Bernstein Issues Outperform Rating To Goldman Sachs

Bernstein Issues Outperform Rating To Goldman Sachs

Since the beginning of this year, the stock of investment banking giant Goldman Sachs Group, Inc. (NYSE: GS) has remained range bound between $240 and $270, despite the rising interest rate scenario in the US. The overall weakness seen in the US stock market and Trump’s trade war against China has mainly contributed to the range bound movement in the stock price. However, we are expecting a rally in the stock of Goldman Sachs to begin soon due to the recent favorable developments, which are discussed below. The stock of Goldman Sachs closed Wednesday’s trading session at $252.94.

Christian Bolu, an analyst at Bernstein has recommended buying Goldman Sachs because he believes that rising interest rates and rebounding revenue would enable Goldman Sachs to begin a new phase of exciting growth.

Furthermore, Bolu has pointed out that investment banking, management, and lending contributes a major share of total revenue. Previously, the bank was heavily dependent on trading revenue. The investment arm of Goldman Sachs generated $2.14 billion in 4Q17 and $7.37 billion in fiscal 2017. It is the second best performance of the investment banking arm. Bolu expects these fundamental changes to push the stock price of Goldman Sachs in the months ahead.

Understanding the changing global scenario and ever rising demand for investment banking related services, Goldman recently announced that David Solomon, who has an investment banking background, will succeed Lloyd Blankfein as President and Chief operating officer.

Bolu underlined the growing importance of the investment banking segment by saying “Fast growing ‘strategic growth’ businesses – Investment Banking, Investment Management and Lending – have overtaken Trading as the dominant driver of firm revenues.”

According to Bolu, the revamped management team, which is focused on growth, has formulated a noteworthy growth plan and is supported by Goldman’s expert financial engineering teams.

Based on these facts, Christian Bolu has initiated a coverage on Goldman Sachs, with an “outperform” rating. The analyst has also given a one year target price of $300 for the stock. So far, the stock has outperformed Dow Jones and S&P index.

To sum up Christian Bolu said “We believe the revenue recession that has plagued Goldman Sachs shares is at an inflection point.
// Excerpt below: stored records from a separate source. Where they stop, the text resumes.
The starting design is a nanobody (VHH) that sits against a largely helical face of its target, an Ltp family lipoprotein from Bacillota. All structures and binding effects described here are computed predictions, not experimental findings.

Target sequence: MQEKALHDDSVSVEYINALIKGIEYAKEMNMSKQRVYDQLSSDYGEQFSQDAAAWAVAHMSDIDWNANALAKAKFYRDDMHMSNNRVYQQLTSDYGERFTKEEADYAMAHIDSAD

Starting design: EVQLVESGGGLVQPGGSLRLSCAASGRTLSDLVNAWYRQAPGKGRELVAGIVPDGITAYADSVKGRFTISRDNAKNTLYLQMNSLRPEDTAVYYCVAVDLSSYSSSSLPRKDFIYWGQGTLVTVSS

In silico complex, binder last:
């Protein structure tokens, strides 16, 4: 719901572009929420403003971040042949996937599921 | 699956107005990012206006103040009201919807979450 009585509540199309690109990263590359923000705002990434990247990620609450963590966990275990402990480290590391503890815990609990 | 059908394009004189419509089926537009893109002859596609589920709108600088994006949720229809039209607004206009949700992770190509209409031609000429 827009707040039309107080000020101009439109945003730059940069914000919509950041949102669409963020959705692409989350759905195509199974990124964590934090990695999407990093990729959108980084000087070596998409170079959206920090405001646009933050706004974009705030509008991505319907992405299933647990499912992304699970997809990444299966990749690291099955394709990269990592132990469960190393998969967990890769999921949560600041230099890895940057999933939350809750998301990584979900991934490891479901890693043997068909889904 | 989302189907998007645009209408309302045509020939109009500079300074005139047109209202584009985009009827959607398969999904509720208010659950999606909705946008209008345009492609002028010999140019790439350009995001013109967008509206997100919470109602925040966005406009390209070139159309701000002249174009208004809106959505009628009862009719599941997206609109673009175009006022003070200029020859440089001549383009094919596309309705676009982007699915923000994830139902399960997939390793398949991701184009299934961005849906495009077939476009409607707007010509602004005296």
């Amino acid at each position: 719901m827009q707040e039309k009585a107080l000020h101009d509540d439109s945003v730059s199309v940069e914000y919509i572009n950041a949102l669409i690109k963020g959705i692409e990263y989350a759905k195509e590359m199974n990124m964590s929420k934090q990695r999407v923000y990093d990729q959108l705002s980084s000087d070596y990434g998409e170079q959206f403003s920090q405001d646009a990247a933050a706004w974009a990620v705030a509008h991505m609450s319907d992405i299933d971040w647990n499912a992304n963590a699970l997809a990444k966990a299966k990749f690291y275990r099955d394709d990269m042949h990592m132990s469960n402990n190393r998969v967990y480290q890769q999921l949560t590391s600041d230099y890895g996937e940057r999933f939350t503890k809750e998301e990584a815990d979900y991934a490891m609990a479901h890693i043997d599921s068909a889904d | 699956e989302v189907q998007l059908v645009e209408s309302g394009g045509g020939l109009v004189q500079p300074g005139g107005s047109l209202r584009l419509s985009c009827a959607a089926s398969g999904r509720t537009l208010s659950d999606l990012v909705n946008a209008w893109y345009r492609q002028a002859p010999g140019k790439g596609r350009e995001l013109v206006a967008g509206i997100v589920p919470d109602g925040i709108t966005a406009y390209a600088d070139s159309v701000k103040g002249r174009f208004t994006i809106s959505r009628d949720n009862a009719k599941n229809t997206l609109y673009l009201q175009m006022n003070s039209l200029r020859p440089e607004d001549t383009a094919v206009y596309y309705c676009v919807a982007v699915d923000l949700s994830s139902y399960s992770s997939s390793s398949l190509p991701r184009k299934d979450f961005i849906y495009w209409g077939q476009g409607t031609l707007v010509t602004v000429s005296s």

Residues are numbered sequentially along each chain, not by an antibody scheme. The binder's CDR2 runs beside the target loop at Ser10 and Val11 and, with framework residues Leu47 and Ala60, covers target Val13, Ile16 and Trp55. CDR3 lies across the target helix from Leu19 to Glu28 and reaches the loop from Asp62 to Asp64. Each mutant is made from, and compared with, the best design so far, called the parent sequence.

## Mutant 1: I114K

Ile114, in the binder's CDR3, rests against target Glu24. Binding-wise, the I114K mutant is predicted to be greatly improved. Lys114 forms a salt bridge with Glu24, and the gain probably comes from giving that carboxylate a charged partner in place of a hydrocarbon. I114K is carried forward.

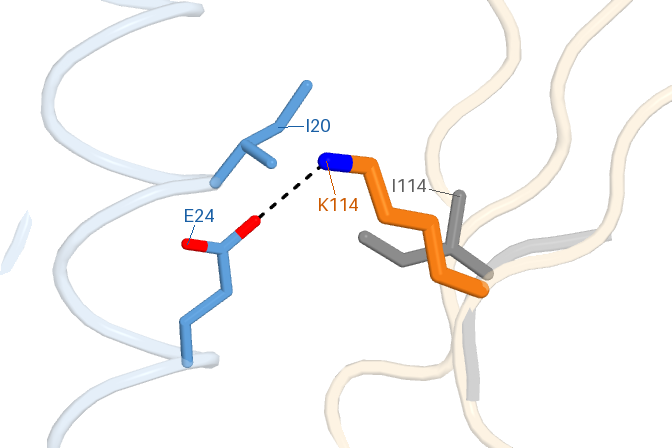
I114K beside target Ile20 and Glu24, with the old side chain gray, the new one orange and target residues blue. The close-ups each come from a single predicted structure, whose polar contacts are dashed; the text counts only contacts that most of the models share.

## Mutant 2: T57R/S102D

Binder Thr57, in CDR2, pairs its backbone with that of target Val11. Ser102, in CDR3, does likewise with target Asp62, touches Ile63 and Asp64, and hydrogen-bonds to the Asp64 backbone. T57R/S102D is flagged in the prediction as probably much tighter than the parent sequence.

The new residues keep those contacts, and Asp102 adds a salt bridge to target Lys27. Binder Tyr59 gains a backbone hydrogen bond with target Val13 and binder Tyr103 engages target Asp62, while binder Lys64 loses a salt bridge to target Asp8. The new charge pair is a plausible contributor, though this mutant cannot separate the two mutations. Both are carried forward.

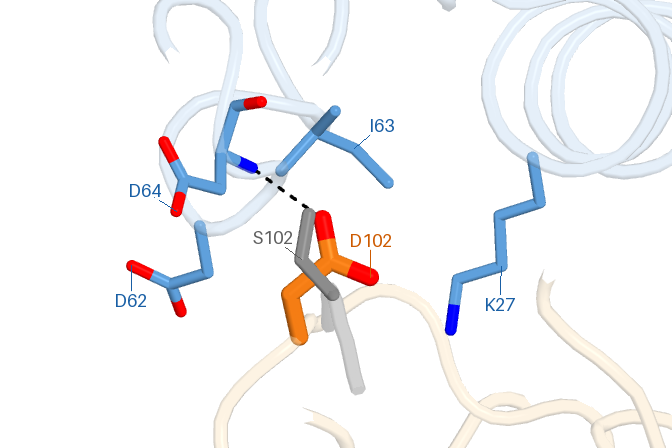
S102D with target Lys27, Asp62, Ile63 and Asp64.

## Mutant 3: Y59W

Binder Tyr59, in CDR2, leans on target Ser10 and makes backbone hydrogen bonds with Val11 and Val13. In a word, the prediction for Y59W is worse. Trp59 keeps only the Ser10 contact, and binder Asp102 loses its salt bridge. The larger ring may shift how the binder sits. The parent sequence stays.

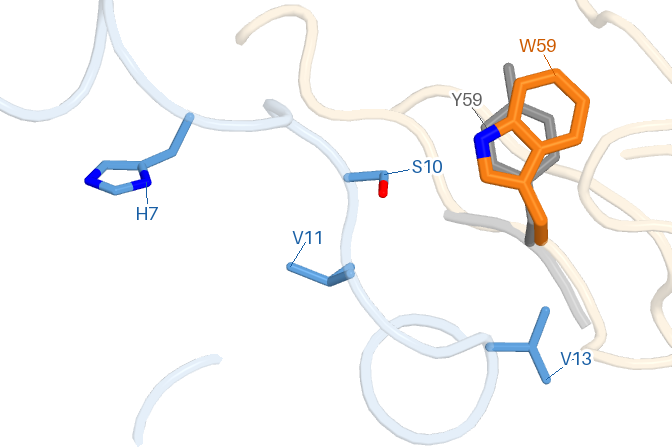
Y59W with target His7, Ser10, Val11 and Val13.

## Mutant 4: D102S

We see in the current cycle many of the ingredients (rising rates, benign credit conditions and deregulation) that drove institutional brokerage stocks to significantly outperform during the 2003 – 2006 cycle.”

In other news, a unit of Goldman Sachs received a major portion of the $90 million interest payment made by the Venezuela government for the bonds issued by PDVSA, the state-owned oil company.  Notably, the cash-strapped government had stopped servicing its debt months ago.

PDVSA had initiated the payment in December 2017. However, it was held in a clearing house on concerns of possible violation of the US sanctions. Goldman Sachs had negotiated a discount of over 50% for investing in the bonds. Opposition parties in Venezuela became furious as it was felt that the bond deal would further make it difficult for the country to import food products. The controversial securities were dubbed as “hunger bonds.” Based on the anticipated growth in investment banking business and an upward revision of target price by Bernstein analysts, fundamentally, the stock is expected to move upwards.

The stock has a very strong support at 245 levels. Furthermore, the Williams Percentage Range indicator is out of the bearish zone and has started moving upwards. Therefore, we are expecting the stock to move up in the short-term.

Goldman Sachs - Technical Analysis - 12th April 2018

In order to gain from the uptrend, we may invest in a call option. The option contract offered by a binary broker should be valid for a period of one week. Furthermore, the stock should be trading near $250 in the NYSE.

Disclaimer: The trading analysis offered here is our opinion. It is not provided as trading advice, merely an indication of our trading plan. We cannot guarantee success and we encourage traders to incorporate a strong money management strategy to limit losses. Please use this article as part of your own research before formulating strategies prior to trading.